你還愛他,是不是?不然,剛才你不會為他擋那一刀。
只是,他是王,又怎能待你如一?
凝向昏睡著的女子,他嘴角勾起絲笑,玉致抱著璇璣,正好迎上白戰楓的目光,他明明在笑,眉宇間卻是悲涼到滄桑,她心頭猛地一顫。

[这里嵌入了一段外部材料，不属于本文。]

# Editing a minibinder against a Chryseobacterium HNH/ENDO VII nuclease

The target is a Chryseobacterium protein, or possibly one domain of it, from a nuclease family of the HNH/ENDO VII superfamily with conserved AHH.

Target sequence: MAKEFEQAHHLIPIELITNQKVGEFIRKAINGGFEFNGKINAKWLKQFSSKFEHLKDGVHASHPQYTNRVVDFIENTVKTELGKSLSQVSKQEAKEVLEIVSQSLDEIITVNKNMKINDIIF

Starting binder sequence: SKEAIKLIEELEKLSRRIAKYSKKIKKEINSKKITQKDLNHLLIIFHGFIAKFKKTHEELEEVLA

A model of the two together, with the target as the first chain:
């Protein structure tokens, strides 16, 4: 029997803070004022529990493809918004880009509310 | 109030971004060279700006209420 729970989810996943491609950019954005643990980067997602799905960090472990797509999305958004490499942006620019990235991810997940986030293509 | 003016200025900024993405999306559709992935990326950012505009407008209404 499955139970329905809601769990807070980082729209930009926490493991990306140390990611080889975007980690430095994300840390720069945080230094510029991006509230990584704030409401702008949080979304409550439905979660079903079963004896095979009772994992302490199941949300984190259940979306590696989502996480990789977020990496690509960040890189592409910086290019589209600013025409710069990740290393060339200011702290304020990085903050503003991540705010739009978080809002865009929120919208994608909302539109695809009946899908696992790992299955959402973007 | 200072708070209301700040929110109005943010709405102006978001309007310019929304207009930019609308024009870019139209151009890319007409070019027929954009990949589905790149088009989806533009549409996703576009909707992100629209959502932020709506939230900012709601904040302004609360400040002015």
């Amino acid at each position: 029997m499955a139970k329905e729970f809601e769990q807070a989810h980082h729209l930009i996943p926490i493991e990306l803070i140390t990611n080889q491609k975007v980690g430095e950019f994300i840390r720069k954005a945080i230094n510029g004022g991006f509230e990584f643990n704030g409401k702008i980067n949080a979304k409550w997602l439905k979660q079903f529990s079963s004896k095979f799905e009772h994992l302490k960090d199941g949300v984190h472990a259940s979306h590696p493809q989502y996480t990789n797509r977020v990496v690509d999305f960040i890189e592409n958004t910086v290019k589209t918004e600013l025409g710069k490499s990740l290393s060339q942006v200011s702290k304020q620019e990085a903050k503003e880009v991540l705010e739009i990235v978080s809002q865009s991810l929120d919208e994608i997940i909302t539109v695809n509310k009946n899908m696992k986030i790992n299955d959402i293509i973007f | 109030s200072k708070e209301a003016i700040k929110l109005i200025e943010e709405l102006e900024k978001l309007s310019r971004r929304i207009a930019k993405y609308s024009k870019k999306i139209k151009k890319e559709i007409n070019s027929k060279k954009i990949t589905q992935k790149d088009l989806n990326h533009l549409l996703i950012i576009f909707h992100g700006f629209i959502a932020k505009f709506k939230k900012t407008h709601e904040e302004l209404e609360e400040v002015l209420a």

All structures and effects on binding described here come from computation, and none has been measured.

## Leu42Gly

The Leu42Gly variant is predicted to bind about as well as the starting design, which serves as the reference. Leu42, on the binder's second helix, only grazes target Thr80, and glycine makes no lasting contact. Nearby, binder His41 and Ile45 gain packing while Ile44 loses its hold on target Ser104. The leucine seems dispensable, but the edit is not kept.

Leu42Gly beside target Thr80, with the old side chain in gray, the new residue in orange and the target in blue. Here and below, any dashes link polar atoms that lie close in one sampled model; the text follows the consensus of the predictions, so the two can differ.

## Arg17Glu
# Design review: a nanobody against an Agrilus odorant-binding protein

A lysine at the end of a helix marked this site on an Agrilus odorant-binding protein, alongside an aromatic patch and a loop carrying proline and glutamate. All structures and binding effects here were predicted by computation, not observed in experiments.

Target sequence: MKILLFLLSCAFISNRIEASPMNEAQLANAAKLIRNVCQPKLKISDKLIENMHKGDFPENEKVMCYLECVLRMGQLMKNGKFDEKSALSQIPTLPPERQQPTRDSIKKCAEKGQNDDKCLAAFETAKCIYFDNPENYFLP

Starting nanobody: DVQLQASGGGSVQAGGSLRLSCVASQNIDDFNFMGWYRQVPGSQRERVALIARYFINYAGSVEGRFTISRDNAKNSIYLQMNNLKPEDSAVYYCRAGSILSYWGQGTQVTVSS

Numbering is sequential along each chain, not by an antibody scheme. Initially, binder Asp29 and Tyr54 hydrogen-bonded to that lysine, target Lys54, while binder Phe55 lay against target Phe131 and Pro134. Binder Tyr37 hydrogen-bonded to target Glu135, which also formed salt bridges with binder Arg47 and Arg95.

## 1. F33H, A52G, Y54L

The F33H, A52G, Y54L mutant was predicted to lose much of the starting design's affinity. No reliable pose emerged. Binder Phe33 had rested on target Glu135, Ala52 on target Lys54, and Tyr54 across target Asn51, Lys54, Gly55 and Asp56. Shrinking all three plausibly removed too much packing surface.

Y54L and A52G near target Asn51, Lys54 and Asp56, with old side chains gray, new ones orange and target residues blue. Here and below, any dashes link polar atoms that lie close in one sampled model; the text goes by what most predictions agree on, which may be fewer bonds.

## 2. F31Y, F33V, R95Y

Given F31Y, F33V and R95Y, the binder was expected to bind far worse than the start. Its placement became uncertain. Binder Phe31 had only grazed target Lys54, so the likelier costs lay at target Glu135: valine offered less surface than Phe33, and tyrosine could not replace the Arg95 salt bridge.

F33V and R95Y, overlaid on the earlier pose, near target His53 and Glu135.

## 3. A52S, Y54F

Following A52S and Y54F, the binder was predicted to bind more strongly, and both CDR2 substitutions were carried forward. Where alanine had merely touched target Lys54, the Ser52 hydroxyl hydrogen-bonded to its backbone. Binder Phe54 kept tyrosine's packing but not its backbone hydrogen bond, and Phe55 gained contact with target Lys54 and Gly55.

白戰楓看了地上屍首一眼......這人既敢在這樣的情況下行刺,可見是死士,是以父親也並無留活口。與那天的黑衣人只怕脫不了關係,她被捉,只因,她伴著的是皇帝,這世上,要殺皇帝的人太多......握緊手中的劍,他凝眉看向龍非離。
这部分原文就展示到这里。